Records drawn from a dataset
_ _ _ _ _

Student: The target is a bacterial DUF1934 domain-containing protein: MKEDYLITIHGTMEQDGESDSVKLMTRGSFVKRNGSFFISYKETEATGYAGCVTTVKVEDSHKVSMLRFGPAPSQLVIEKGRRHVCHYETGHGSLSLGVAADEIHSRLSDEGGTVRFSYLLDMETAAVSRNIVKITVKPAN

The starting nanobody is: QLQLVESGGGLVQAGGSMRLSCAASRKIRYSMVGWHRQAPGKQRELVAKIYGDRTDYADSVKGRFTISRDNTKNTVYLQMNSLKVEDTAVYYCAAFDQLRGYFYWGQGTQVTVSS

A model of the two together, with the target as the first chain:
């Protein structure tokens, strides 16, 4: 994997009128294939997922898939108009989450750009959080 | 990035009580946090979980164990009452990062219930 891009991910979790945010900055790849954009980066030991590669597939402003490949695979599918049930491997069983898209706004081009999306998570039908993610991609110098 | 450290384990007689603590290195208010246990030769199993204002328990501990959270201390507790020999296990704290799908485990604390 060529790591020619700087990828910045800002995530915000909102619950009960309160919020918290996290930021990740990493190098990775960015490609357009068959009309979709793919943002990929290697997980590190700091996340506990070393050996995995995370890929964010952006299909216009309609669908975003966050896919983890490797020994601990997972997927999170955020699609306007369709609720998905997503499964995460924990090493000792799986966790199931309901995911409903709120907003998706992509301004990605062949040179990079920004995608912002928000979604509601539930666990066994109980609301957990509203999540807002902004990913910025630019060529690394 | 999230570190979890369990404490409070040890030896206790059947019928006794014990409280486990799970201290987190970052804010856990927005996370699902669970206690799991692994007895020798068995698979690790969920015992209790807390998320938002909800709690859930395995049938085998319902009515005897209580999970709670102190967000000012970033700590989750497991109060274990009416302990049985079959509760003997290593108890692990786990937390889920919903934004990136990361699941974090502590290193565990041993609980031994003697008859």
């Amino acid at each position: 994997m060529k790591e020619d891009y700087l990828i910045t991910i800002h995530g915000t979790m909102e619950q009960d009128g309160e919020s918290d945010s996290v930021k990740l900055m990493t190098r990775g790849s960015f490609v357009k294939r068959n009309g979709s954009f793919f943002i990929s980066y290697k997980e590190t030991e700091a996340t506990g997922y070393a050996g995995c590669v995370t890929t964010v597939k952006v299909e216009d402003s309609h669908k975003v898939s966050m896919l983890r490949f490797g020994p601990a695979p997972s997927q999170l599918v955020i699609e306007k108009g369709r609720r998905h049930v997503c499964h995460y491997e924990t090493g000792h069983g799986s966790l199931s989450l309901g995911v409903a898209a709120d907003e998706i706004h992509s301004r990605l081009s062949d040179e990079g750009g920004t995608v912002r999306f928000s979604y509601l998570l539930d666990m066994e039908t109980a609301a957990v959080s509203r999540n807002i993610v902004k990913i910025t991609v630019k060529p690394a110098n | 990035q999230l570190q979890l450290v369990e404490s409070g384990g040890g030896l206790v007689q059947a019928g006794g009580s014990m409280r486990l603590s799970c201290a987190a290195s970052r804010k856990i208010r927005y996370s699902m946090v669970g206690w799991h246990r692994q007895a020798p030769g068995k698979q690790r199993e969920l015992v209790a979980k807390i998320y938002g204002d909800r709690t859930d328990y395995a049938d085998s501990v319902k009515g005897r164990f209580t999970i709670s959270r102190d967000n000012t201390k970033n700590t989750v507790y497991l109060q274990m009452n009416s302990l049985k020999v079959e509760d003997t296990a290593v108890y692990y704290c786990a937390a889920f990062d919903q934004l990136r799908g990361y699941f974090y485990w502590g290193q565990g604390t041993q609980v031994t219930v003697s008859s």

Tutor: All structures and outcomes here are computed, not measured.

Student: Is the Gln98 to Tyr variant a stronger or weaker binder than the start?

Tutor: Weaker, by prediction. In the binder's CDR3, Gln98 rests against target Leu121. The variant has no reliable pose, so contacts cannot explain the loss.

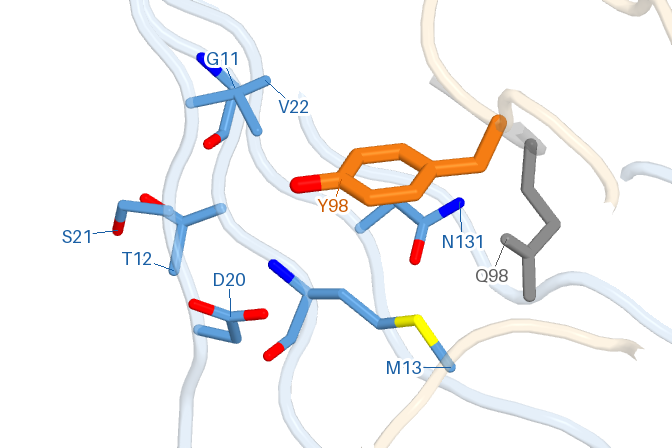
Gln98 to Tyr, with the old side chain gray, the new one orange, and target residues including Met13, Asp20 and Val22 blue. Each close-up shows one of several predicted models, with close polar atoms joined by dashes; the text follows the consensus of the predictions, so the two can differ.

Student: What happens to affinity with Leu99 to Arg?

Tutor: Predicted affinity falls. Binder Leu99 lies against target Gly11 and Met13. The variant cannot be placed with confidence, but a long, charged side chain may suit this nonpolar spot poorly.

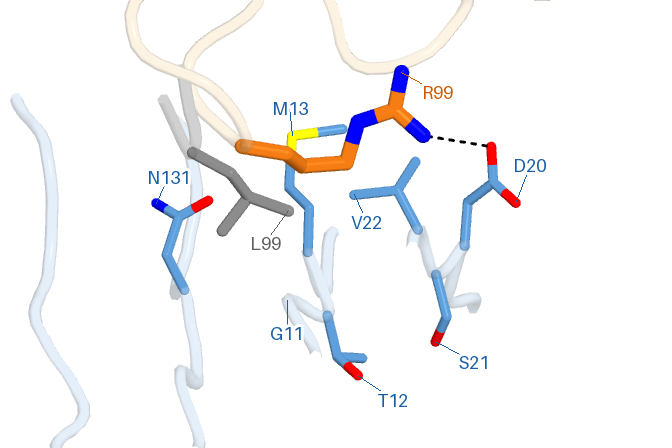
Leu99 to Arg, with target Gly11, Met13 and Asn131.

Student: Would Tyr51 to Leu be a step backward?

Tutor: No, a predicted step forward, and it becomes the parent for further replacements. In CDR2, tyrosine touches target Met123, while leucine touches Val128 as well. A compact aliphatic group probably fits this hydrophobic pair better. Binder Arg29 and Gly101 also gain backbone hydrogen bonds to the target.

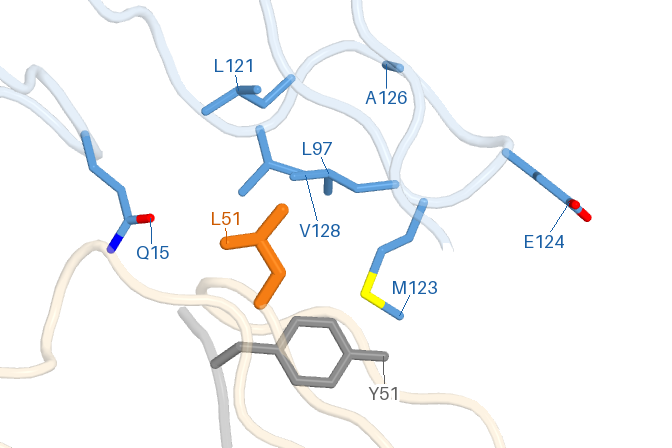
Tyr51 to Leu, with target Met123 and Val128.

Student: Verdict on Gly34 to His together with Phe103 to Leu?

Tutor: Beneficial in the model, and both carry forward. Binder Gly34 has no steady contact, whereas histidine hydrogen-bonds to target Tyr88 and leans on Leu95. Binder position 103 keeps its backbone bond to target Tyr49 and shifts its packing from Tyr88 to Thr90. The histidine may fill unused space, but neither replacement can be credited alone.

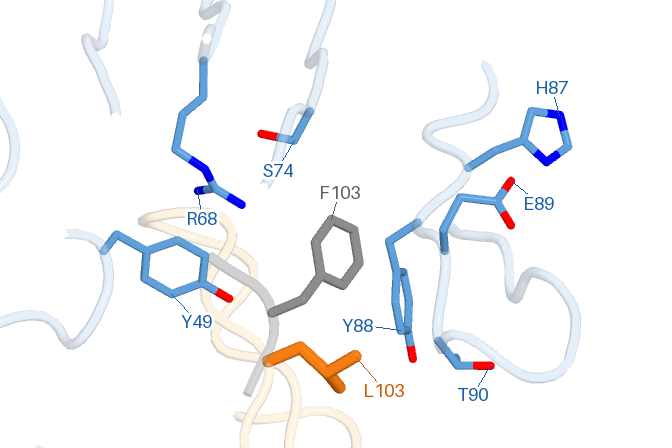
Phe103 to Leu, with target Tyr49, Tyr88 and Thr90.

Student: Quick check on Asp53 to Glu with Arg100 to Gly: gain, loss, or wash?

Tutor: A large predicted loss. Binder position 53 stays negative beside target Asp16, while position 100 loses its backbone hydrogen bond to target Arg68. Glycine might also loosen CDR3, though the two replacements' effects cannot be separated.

_ _ _ _ _

### Work item:
Begin at the top of the records above and quote each line exactly, ending with the line that contains "A model of the".

### Solution:
Student: The target is a bacterial DUF1934 domain-containing protein: MKEDYLITIHGTMEQDGESDSVKLMTRGSFVKRNGSFFISYKETEATGYAGCVTTVKVEDSHKVSMLRFGPAPSQLVIEKGRRHVCHYETGHGSLSLGVAADEIHSRLSDEGGTVRFSYLLDMETAAVSRNIVKITVKPAN

The starting nanobody is: QLQLVESGGGLVQAGGSMRLSCAASRKIRYSMVGWHRQAPGKQRELVAKIYGDRTDYADSVKGRFTISRDNTKNTVYLQMNSLKVEDTAVYYCAAFDQLRGYFYWGQGTQVTVSS

A model of the two together, with the target as the first chain:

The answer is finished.